水木さんは不死身の人だった。昨年12月に心筋梗塞で倒れたものの、今年2月には退院し、体調も徐々に回復。以前からスポニチ本紙が提案していた、若者に人気のメニューを味見するグルメ企画についても、担当者が「体調が上向いてきたので、先生も楽しみにしていた企画ができるのでは」と言っていたほどだった。
太平洋戦争時、パプアニューギニアで左腕を失った。部隊は全滅。生き残ったのは1人だけだった。復員後は職を転々とし、貧困に苦しみながら、紙芝居作家、貸本漫画家を経て漫画家として独り立ちしていった。
1960年に発表した代表作「ゲゲゲの鬼太郎」は、怖いはずの妖怪をユーモラスに描き、人気キャラクターにした。一方で、妖怪には、自然環境を破壊する現代社会への批判も込めた。そこに描かれた妖怪は、実際に戦争を体験し、戦後の貧困を味わった自身の分身でもあった。

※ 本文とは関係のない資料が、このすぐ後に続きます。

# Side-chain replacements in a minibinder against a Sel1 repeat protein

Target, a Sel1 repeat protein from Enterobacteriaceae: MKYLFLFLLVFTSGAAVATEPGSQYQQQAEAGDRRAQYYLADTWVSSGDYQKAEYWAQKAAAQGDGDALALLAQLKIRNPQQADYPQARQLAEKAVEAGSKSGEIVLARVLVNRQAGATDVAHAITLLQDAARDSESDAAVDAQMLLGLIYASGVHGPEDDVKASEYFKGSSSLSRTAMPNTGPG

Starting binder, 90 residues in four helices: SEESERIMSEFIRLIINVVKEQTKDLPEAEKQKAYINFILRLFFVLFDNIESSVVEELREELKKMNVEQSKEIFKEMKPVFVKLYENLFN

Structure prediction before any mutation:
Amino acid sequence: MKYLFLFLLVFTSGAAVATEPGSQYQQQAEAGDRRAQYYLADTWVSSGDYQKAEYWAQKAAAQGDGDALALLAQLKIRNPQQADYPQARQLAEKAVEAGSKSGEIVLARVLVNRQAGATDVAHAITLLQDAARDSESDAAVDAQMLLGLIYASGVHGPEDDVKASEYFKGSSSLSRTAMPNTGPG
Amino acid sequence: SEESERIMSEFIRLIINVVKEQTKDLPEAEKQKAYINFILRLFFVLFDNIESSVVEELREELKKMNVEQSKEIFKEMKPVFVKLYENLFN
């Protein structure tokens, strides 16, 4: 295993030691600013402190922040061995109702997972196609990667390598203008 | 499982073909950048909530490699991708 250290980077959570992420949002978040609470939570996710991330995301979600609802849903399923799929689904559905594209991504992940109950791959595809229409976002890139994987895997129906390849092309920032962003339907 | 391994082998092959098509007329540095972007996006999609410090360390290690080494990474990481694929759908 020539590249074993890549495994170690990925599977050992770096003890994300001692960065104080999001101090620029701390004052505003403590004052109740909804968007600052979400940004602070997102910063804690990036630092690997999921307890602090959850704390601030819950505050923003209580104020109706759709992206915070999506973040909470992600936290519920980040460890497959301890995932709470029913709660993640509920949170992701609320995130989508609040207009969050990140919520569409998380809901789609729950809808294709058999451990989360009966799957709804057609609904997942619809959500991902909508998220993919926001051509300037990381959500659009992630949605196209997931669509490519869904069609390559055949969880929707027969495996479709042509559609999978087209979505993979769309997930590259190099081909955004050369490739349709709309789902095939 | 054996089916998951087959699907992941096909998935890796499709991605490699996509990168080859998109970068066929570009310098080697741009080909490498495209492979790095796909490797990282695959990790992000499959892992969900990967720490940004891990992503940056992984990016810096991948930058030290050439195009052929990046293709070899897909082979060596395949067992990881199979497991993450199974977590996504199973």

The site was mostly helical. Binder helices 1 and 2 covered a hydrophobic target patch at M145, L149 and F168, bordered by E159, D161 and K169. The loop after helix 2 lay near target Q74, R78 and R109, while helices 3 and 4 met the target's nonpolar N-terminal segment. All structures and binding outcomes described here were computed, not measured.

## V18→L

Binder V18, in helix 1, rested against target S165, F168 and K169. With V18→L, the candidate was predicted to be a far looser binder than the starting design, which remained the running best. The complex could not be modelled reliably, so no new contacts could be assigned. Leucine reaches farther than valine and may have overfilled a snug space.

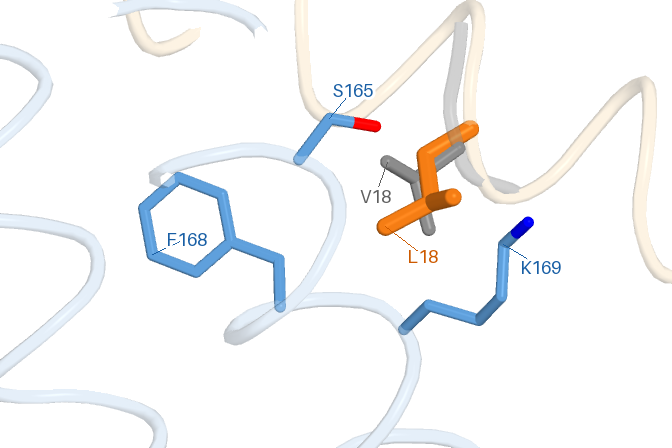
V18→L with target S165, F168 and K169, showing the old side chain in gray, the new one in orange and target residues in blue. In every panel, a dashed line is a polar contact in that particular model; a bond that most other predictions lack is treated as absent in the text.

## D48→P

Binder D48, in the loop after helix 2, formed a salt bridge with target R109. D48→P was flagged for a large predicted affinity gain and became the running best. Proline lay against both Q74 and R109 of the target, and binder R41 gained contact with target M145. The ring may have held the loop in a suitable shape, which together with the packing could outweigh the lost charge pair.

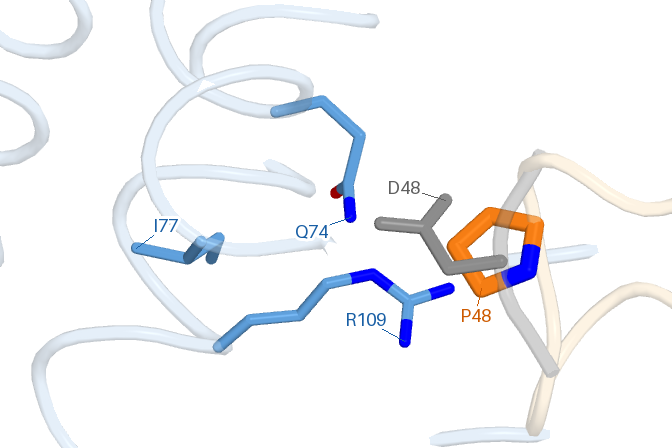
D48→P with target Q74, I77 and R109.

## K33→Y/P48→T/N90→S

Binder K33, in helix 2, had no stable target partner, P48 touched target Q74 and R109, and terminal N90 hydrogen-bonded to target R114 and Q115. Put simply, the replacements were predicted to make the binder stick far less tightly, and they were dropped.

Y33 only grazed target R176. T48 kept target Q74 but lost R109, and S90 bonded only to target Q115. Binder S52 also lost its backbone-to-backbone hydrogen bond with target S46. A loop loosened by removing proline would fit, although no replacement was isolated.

ずる賢い悪役の「ねずみ男」に対して、どこか憎み切れない味を残すなど、つくりあげた個性的なキャラクターたちは戦中、戦後の苦難の時代に培った人間観察から生まれた。それは、作詞したアニメの主題歌の「お化けにゃ学校も、試験も何にもない」という歌詞にも込められ、受験戦争に疲れた子供の共感を呼んだ。
生涯を通し描き続けたのは戦争への警鐘。「戦争を描くのは重くつらい」と言いながらも、自らの体験を反映した「総員玉砕せよ!」などの作品を発表した。
出身地、鳥取県境港市を人気観光地にすることにも貢献。布枝さんのエッセー「ゲゲゲの女房」は10年、NHK連続テレビ小説でドラマ化され大ヒット。“妖怪の父”は漫画界を超えて広がった。
葬儀は近親者で行い、後日、お別れの会を開く。喪主は妻の布枝さん。
◆水木 しげる 1922年(大11)3月8日、大阪生まれ。生後間もなく鳥取県境港市へ転居。絵が得意で、13歳で個展を開いたほど。復員後、武蔵野美術学校(現武蔵野美術大)に入学し2年で中退。51年、神戸市でアパート「水木荘」を経営しながら紙芝居作者になる。アパート名は水木通にちなんでおり、ペンネームになった。54年、3歳だったおいっ子をモデルに紙芝居版「墓場鬼太郎」を生み出した。91年紫綬褒章、03年に旭日小綬章。10年には文化功労者に選出。